Which lines in the records below contain the word "carried"? Copy each one.

Available data START

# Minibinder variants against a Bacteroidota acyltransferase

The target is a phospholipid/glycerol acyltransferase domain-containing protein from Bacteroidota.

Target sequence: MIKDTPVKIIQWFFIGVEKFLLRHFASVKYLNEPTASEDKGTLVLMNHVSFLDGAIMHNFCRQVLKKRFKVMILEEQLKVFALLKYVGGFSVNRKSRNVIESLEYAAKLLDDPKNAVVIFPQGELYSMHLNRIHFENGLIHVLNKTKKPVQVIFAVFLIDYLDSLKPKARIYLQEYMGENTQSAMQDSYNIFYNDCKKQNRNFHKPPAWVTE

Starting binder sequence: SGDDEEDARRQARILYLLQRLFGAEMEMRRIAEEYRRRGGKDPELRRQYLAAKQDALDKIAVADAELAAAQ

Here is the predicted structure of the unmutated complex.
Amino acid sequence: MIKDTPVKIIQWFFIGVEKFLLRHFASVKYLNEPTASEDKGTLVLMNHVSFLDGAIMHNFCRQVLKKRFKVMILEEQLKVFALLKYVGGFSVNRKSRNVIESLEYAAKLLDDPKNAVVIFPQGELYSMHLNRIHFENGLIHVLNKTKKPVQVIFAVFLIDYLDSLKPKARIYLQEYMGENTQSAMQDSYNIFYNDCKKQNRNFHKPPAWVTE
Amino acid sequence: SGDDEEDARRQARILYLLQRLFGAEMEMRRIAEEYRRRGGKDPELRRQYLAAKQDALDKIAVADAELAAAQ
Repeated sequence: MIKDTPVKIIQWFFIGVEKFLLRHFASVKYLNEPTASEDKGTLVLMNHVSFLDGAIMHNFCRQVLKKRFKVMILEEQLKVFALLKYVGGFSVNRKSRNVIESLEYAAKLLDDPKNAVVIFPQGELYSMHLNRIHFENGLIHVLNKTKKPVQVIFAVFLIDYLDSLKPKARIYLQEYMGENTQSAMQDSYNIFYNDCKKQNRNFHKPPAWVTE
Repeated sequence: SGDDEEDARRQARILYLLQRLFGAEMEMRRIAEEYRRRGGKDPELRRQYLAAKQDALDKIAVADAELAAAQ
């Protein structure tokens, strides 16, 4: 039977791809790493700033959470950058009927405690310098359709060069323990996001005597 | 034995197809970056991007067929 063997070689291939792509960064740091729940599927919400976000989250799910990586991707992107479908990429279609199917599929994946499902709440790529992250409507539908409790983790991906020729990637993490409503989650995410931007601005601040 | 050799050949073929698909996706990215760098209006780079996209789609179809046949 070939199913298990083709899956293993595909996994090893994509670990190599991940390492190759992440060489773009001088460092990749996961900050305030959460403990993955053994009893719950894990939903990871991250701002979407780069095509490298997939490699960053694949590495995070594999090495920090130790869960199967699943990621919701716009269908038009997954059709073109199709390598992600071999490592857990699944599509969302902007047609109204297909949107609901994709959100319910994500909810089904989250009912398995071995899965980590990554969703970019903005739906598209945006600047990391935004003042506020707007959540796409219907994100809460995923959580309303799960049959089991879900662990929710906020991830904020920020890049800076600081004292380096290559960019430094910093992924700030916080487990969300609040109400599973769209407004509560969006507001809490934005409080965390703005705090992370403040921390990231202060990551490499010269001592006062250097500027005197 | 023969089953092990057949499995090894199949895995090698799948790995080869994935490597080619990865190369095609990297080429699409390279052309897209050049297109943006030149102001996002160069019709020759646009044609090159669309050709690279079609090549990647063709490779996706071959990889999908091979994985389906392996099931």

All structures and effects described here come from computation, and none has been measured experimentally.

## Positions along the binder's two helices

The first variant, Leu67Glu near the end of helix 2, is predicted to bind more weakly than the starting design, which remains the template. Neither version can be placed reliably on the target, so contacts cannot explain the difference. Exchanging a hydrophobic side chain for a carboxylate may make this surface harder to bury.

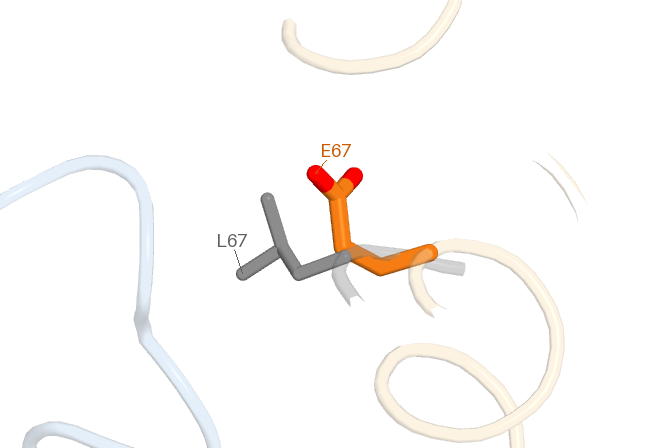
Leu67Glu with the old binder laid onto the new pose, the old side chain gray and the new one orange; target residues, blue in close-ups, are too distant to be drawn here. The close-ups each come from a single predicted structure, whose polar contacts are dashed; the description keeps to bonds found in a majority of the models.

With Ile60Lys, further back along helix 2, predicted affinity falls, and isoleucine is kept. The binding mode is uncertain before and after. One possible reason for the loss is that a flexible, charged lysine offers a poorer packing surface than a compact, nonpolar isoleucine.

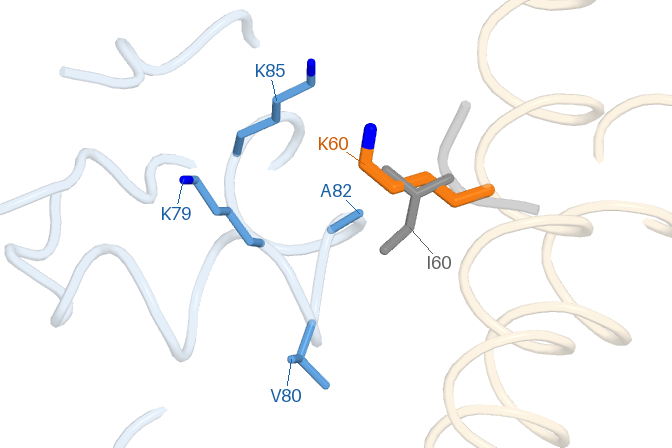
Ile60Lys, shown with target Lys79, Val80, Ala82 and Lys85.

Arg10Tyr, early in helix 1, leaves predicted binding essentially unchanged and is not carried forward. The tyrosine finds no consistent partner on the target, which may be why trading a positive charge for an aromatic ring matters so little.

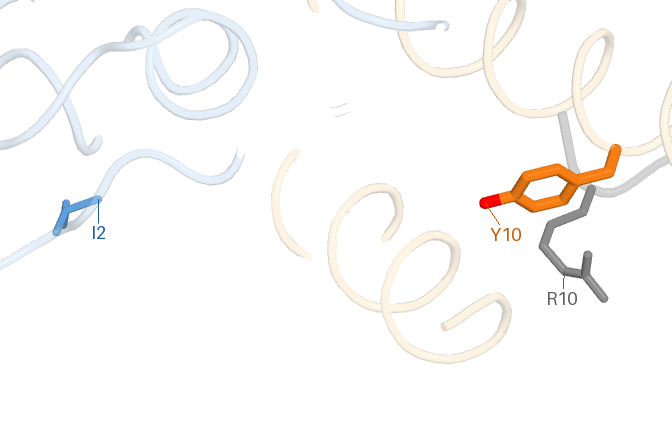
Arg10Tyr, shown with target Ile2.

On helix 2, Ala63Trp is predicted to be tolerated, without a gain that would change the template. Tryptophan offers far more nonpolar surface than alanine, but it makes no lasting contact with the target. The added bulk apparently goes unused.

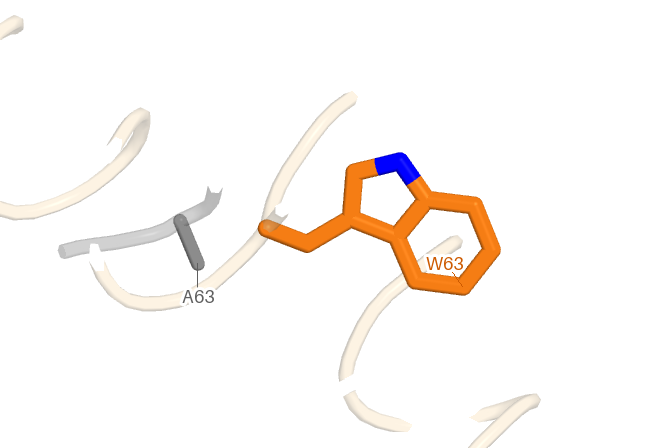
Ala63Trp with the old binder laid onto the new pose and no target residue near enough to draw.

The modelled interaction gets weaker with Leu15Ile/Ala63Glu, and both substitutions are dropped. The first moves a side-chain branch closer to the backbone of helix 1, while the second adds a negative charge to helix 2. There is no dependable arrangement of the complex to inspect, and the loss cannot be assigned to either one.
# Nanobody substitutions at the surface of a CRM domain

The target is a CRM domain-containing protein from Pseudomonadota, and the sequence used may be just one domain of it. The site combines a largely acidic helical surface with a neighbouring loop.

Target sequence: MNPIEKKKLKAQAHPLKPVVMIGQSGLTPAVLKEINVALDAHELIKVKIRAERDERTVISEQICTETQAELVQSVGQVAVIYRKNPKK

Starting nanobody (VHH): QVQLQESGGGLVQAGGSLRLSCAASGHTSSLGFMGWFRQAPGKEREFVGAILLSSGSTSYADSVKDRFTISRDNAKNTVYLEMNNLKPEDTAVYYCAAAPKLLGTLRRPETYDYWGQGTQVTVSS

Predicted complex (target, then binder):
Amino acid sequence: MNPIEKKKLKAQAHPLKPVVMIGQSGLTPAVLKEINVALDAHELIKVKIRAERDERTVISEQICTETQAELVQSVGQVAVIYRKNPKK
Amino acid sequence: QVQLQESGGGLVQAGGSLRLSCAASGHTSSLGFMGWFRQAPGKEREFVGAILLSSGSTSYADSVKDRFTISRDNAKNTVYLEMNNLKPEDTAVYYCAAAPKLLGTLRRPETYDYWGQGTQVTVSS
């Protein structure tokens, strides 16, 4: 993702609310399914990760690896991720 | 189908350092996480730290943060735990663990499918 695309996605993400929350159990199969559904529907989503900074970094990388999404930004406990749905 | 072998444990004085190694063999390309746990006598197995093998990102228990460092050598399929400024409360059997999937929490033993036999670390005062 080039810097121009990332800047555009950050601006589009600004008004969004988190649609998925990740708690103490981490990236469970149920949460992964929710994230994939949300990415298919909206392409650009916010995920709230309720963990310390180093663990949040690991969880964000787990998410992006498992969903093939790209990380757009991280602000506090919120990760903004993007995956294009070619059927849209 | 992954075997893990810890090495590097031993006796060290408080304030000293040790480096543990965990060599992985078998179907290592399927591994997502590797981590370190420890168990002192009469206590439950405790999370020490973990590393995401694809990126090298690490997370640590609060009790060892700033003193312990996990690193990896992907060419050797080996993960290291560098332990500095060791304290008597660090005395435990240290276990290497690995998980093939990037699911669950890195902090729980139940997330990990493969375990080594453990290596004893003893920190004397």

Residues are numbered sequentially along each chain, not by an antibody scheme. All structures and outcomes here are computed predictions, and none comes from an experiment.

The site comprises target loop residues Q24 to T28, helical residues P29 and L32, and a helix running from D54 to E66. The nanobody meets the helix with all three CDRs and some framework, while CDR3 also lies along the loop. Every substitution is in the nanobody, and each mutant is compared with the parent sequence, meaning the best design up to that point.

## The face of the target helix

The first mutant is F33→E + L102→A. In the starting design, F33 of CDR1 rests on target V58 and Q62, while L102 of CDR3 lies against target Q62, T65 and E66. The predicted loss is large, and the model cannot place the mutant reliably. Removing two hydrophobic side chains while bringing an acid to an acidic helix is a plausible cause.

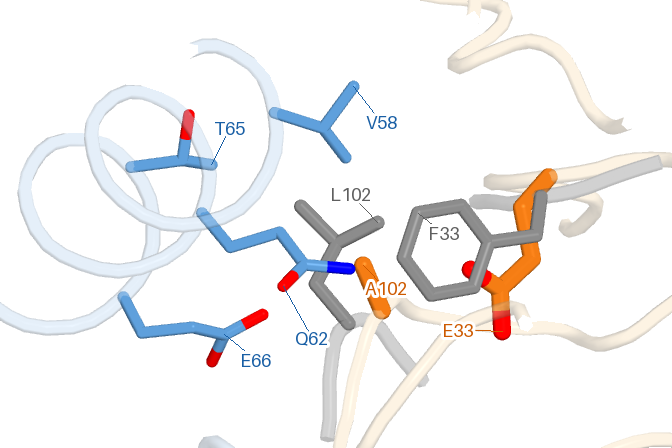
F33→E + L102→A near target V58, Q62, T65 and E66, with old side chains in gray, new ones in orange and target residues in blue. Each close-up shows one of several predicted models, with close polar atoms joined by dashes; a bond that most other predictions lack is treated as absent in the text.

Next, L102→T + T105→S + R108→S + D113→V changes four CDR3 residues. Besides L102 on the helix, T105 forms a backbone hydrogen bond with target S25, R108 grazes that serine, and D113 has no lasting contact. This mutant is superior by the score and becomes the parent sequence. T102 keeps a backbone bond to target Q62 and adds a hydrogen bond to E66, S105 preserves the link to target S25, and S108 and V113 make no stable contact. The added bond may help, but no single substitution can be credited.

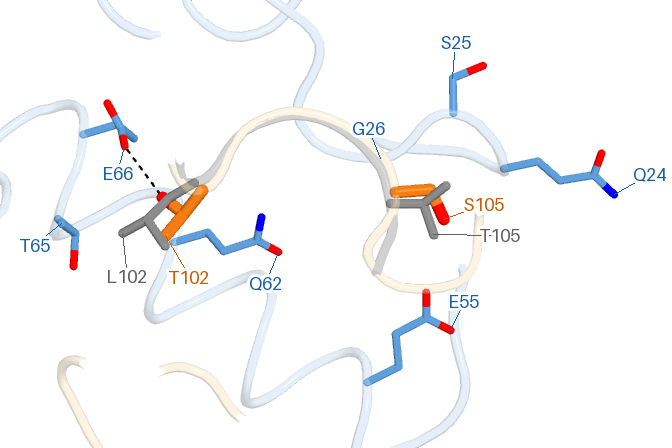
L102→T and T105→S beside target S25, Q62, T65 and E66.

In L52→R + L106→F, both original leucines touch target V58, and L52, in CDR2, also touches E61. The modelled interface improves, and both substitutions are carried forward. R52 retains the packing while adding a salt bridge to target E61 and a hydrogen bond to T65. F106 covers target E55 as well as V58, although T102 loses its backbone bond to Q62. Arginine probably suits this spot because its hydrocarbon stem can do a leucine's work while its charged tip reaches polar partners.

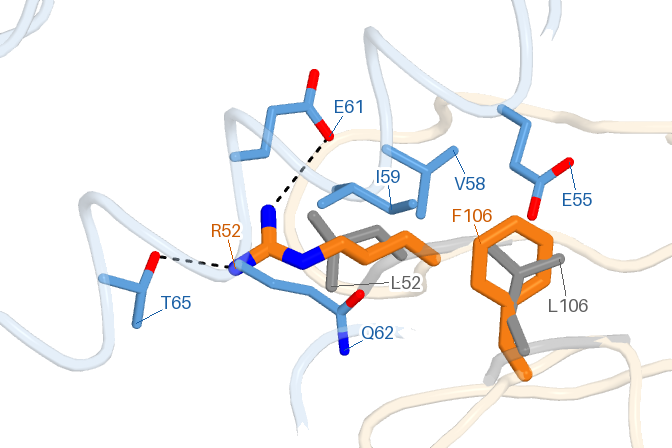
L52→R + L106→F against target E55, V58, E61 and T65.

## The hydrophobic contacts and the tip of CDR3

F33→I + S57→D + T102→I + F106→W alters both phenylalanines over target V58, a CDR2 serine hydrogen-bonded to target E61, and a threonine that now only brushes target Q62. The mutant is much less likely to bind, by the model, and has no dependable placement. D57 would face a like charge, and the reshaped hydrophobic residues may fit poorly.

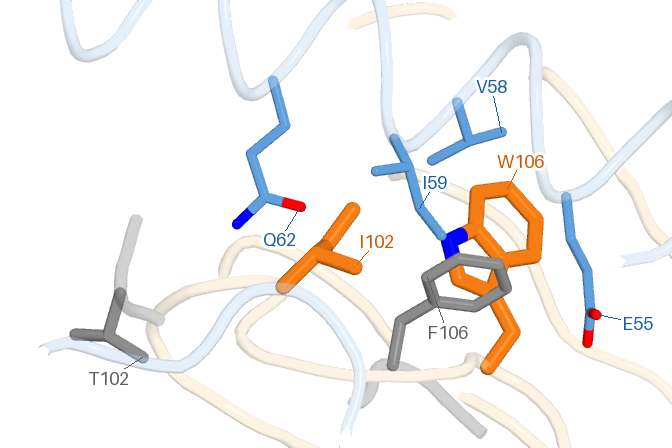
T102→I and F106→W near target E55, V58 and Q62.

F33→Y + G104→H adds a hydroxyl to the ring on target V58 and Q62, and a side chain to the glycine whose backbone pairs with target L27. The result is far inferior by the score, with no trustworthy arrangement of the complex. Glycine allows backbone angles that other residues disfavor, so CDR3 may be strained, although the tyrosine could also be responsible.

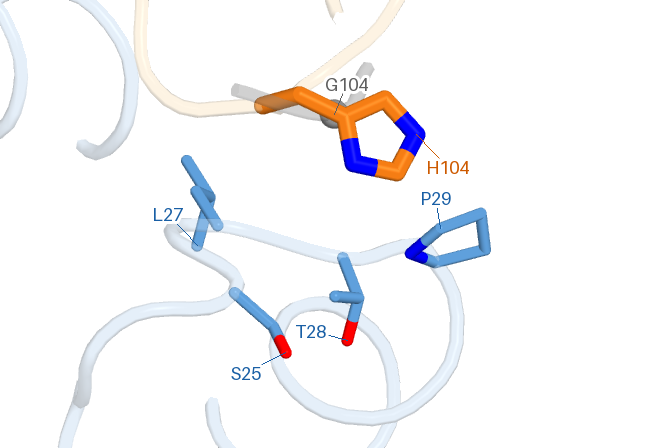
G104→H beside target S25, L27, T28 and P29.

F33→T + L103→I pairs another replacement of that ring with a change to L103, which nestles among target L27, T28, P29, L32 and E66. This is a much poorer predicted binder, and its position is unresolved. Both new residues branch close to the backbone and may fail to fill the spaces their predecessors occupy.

Available data END

> [Task result]
Arg10Tyr, early in helix 1, leaves predicted binding essentially unchanged and is not carried forward. The tyrosine finds no consistent partner on the target, which may be why trading a positive charge for an aromatic ring matters so little.
In L52→R + L106→F, both original leucines touch target V58, and L52, in CDR2, also touches E61. The modelled interface improves, and both substitutions are carried forward. R52 retains the packing while adding a salt bridge to target E61 and a hydrogen bond to T65. F106 covers target E55 as well as V58, although T102 loses its backbone bond to Q62. Arginine probably suits this spot because its hydrocarbon stem can do a leucine's work while its charged tip reaches polar partners.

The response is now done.